(MATERIAL FOR THIS EXERCISE):

****************

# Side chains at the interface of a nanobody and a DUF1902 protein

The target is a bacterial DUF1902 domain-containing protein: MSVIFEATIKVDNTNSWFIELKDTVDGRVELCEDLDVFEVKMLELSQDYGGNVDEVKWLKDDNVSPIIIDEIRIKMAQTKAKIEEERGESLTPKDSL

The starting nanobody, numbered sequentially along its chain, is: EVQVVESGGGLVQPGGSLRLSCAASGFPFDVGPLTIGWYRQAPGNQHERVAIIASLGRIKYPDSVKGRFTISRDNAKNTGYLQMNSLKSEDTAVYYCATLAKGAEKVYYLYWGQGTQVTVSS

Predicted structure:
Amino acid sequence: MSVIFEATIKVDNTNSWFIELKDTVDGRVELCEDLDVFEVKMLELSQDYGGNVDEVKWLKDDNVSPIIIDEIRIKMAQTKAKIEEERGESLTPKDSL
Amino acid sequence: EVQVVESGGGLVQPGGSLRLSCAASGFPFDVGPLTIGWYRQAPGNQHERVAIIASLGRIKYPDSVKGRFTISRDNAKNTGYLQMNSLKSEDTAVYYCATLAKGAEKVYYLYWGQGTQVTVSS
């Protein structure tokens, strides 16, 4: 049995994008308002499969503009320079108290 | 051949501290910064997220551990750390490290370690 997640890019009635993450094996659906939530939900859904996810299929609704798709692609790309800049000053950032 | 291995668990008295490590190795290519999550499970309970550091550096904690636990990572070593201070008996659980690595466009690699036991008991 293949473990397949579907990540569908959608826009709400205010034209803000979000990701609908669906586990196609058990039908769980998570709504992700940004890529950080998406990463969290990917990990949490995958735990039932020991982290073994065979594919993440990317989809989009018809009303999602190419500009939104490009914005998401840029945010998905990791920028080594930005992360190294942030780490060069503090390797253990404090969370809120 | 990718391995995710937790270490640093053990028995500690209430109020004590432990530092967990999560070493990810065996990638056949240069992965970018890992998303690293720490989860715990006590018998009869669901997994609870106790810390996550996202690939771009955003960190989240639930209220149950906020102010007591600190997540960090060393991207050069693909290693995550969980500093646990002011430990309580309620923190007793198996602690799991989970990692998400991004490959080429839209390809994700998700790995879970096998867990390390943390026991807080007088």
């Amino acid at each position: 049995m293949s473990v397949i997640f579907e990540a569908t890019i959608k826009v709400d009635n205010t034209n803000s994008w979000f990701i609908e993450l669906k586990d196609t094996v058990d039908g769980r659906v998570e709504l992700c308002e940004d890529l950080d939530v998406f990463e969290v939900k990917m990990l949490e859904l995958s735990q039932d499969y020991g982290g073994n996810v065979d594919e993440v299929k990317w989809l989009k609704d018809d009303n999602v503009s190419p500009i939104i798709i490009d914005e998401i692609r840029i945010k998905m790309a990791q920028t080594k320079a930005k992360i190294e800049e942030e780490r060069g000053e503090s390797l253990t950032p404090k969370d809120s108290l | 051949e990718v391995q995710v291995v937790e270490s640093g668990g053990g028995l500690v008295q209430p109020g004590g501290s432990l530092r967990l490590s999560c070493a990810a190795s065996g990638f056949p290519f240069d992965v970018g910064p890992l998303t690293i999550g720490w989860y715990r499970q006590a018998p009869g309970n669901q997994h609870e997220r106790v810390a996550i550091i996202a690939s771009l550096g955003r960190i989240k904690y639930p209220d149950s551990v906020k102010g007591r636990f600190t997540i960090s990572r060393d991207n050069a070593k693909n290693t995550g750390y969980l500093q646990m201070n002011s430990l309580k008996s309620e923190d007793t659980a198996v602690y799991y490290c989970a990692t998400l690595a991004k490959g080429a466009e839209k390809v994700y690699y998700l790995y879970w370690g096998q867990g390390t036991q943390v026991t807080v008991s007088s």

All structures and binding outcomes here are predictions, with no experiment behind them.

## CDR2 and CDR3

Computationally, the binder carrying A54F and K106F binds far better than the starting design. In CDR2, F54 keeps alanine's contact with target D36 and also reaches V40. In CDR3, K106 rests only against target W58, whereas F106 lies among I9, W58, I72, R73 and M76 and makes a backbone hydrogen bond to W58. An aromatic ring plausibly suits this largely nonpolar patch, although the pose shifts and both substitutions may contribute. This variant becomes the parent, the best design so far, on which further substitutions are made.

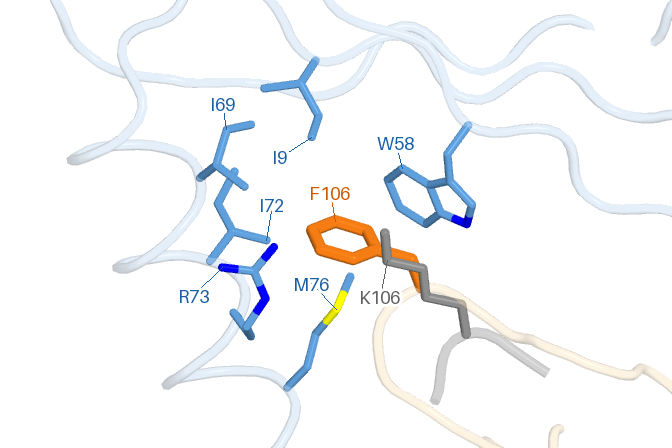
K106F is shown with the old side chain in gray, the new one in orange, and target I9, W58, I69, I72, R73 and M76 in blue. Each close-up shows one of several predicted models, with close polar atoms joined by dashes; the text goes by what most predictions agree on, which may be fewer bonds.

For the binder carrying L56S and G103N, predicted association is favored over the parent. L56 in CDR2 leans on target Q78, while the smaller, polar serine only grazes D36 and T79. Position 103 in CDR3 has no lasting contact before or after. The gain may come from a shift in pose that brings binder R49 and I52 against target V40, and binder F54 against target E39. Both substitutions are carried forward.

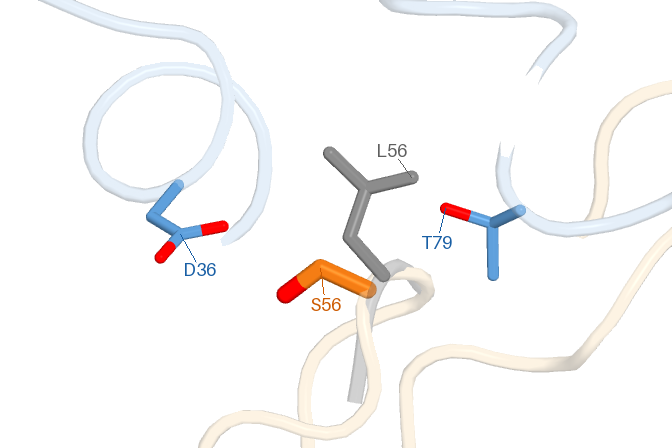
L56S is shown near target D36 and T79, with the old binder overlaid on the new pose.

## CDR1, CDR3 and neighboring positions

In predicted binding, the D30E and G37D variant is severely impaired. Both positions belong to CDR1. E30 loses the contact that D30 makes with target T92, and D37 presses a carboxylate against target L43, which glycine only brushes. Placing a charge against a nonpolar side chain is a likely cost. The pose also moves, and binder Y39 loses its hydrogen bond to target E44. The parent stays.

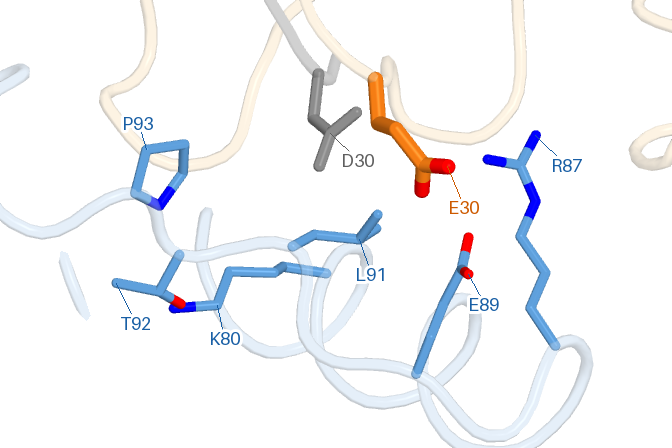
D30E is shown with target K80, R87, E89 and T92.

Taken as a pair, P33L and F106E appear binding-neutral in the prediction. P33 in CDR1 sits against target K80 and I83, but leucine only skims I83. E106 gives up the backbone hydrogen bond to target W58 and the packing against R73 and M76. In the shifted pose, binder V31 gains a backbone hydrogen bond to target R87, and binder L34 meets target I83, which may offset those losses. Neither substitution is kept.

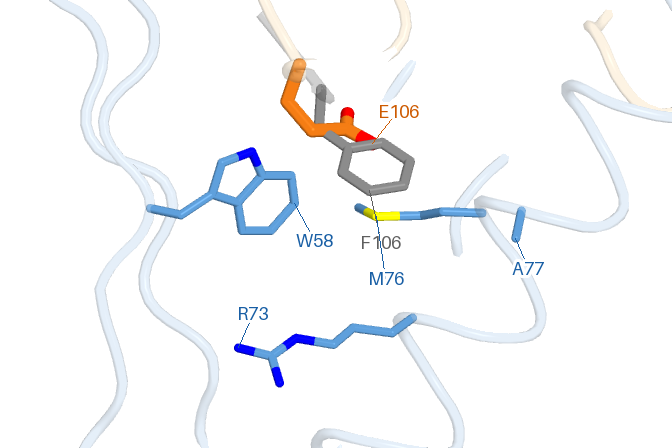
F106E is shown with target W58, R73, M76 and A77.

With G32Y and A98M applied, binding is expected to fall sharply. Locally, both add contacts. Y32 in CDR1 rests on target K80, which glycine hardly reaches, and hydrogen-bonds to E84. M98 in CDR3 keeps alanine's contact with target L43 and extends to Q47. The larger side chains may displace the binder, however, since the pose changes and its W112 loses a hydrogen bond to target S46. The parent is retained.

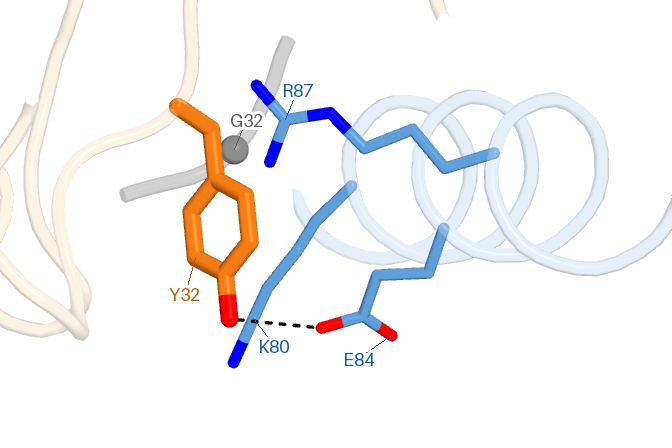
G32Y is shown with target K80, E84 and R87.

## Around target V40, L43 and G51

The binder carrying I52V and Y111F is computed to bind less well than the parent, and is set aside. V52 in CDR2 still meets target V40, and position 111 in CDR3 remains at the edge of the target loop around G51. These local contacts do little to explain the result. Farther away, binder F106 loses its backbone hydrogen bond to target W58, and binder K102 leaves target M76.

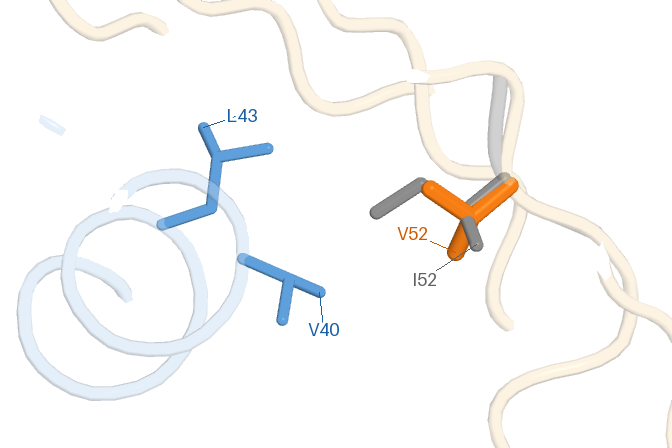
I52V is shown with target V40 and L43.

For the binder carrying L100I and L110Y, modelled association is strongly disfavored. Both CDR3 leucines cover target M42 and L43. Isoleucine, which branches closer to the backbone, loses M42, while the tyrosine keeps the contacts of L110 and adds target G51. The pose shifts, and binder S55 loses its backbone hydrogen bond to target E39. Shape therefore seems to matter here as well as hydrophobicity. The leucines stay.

****************

Starting at the line that holds "The binder carrying I52V", reproduce each line through the last one of the listing, and nothing more; the pictures stay out.

The binder carrying I52V and Y111F is computed to bind less well than the parent, and is set aside. V52 in CDR2 still meets target V40, and position 111 in CDR3 remains at the edge of the target loop around G51. These local contacts do little to explain the result. Farther away, binder F106 loses its backbone hydrogen bond to target W58, and binder K102 leaves target M76.

I52V is shown with target V40 and L43.

For the binder carrying L100I and L110Y, modelled association is strongly disfavored. Both CDR3 leucines cover target M42 and L43. Isoleucine, which branches closer to the backbone, loses M42, while the tyrosine keeps the contacts of L110 and adds target G51. The pose shifts, and binder S55 loses its backbone hydrogen bond to target E39. Shape therefore seems to matter here as well as hydrophobicity. The leucines stay.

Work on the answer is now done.